Он и впрямь смолчал. Старался не замечать и не видеть.
— Ничего! Повзрослеют, перебесятся! Заимеют семьи, не до плясок станет. Все так-то! Наши, слава Богу, не пьют, не курят, все учатся. Грех жаловаться. А если немножко поозорничают, не беда, покуда молодые, кровь кипит… Но плохого ничего не позволяют, — уверяла жена, и Кузьма успокаивался.
Чем старше становились дети, тем больше с ними было забот. Но разрешала их жена. Она командовала всеми.
Лишь однажды услышал он разговор Насти с Егором.
— Нет, сынок! Нельзя тебе жениться на простухе! Ну кто она? Деревенская деваха из села, где ты был на практике! Она не сможет быть женой врача. Так и останется дояркой! Сам подумай, как станешь жить с полуграмотной бабой?
— Мам! Но я люблю ее!
— Таких Любовей у тебя в каждой деревне по сотне будет. Не спеши. Подумай. Но эта — не пара тебе! Я не приму в дом деревенщину!
— Это вы о чем? У меня невестка наметилась? — вышел из ванной Кузьма.

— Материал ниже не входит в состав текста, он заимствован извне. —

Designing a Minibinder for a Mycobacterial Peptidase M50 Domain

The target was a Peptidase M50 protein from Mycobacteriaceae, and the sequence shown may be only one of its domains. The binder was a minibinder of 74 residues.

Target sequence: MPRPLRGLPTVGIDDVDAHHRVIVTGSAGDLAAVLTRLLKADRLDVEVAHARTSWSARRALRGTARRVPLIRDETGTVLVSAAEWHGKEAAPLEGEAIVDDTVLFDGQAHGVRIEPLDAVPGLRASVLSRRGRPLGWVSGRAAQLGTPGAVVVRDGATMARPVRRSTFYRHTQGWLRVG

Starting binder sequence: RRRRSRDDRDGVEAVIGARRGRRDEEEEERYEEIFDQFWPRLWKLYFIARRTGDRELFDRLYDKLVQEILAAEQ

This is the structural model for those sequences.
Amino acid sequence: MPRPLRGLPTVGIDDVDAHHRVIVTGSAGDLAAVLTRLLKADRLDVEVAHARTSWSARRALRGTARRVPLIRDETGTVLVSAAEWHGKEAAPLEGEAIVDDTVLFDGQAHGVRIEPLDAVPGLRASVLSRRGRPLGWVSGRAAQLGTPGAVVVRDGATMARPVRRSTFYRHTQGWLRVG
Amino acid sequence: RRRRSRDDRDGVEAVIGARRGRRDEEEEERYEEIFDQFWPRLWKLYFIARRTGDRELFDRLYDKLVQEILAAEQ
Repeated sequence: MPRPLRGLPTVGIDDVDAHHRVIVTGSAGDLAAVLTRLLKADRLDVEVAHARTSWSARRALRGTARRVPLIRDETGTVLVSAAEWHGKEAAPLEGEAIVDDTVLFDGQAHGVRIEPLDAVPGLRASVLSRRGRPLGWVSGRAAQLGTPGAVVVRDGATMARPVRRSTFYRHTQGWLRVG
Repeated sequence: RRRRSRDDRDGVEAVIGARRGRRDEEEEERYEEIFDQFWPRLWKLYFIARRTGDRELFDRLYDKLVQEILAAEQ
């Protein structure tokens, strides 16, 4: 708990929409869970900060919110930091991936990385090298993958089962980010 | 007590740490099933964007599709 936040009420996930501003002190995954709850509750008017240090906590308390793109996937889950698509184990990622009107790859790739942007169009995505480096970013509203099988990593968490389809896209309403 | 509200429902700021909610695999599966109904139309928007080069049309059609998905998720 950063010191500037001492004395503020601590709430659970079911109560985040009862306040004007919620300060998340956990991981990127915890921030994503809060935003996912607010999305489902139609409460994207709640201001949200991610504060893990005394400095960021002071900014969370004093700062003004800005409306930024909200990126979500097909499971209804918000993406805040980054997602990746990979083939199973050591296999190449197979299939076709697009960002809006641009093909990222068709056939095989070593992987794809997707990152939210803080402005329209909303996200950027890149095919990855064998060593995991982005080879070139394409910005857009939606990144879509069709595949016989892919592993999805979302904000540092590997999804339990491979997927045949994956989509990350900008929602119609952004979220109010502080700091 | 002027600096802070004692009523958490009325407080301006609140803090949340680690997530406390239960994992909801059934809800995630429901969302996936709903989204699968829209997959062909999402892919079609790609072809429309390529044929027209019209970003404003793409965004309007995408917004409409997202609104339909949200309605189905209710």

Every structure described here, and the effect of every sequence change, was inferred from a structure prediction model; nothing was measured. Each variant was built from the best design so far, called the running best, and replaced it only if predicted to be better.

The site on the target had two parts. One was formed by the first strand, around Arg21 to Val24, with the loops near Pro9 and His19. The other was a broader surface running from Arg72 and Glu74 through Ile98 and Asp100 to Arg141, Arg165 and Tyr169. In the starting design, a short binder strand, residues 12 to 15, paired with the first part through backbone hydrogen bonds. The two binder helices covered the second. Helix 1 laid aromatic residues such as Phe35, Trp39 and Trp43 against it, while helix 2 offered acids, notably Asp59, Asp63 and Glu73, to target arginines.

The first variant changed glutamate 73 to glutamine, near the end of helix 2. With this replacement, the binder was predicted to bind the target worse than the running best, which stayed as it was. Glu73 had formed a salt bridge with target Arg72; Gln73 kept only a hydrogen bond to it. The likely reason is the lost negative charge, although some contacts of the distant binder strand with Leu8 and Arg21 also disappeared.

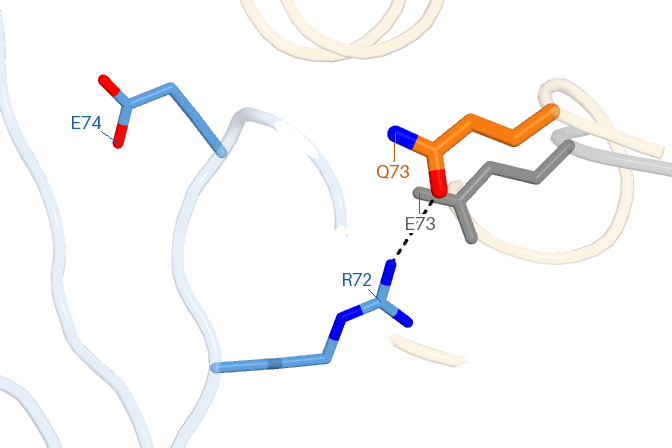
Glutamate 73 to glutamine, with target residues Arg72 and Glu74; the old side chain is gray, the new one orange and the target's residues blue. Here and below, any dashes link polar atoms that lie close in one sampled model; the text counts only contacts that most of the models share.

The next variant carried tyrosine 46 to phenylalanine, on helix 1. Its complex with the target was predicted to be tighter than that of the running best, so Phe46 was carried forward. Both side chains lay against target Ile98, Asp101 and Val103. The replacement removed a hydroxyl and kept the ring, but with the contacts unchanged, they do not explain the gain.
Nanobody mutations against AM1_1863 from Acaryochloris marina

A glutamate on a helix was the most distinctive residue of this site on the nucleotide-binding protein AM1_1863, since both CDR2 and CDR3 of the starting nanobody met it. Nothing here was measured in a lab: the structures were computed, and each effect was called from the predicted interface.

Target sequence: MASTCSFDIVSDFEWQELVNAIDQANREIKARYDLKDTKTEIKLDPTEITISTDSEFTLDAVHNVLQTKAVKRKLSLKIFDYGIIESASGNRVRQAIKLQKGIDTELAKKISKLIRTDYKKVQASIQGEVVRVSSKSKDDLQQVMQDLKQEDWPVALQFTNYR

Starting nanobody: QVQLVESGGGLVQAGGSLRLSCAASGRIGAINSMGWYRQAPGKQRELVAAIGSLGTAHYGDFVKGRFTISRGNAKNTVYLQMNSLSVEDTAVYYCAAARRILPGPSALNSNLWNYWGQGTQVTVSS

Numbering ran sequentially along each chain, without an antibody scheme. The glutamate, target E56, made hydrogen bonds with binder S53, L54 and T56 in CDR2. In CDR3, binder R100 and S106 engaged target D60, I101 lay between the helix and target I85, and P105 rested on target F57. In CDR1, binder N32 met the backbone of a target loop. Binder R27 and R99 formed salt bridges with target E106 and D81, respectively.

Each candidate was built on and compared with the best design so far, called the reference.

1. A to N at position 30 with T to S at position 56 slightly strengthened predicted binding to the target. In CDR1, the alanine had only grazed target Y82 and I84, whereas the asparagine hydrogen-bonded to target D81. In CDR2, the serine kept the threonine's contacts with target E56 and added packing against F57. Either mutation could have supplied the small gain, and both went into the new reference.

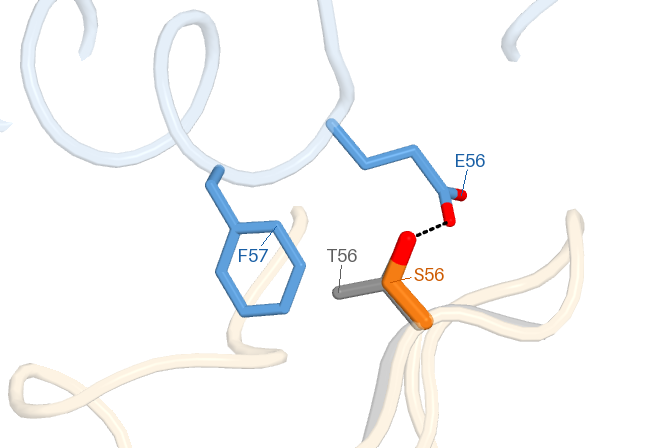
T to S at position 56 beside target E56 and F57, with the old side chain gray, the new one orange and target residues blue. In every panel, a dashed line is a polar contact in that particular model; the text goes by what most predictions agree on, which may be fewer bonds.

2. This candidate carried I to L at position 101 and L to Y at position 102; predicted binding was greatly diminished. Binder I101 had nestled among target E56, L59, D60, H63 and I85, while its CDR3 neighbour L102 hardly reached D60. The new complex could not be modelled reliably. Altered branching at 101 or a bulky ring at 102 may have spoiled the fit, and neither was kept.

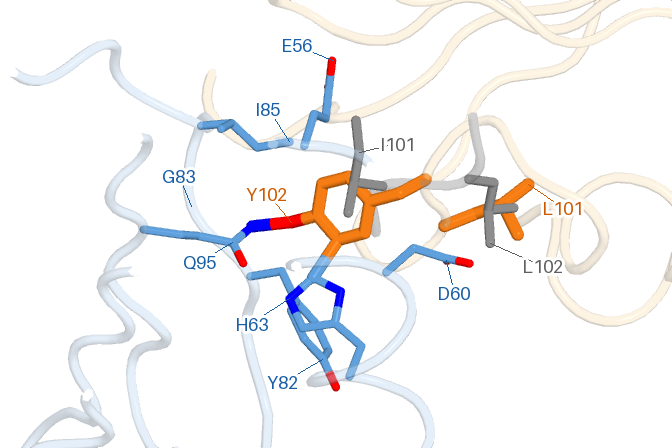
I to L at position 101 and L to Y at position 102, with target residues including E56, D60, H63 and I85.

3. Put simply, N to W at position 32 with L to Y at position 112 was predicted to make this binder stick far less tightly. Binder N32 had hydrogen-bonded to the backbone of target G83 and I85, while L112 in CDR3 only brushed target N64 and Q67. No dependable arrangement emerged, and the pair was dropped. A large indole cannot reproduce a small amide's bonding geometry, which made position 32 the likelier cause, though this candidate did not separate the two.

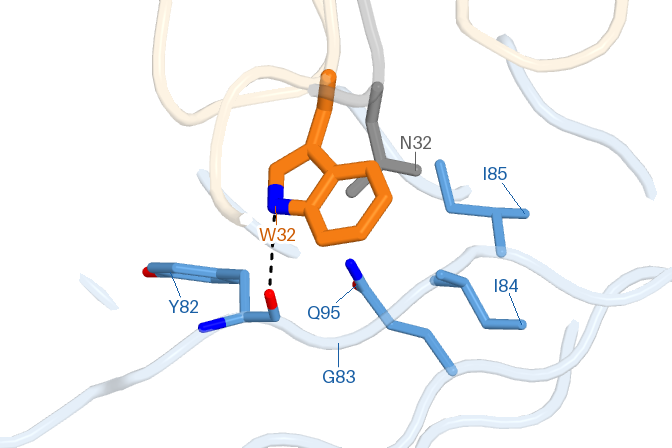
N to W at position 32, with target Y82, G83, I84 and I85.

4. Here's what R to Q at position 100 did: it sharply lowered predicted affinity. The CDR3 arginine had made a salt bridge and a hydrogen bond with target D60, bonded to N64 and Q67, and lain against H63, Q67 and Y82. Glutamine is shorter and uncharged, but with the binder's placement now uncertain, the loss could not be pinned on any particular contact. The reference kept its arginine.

— Какая еще невестка? Егор сам не на ногах! Институт надо закончить. Зачем раньше времени хомут на шею вешать? Успеет! Ему всего-то двадцать один год. Рано жениться. Пусть учится, взрослеет!
— По-моему, он давно взрослый! Уже всех девок на нашей улице обабил! Пора бы кобелю остепениться. В его годы уже можно семью заиметь. Мы поможем на ноги встать.
— Нет! Не позволю жениться на колхознице! Она загубит нашего сына! — закричала Настя.
— А мы чем лучше?
— Пусть сами простые, зато все дети с высшим образованием! Интеллигенция! Мы с тобой сколько сил в это вложили. Пусть из своего круга девушку найдет. Врача! Или учительницу!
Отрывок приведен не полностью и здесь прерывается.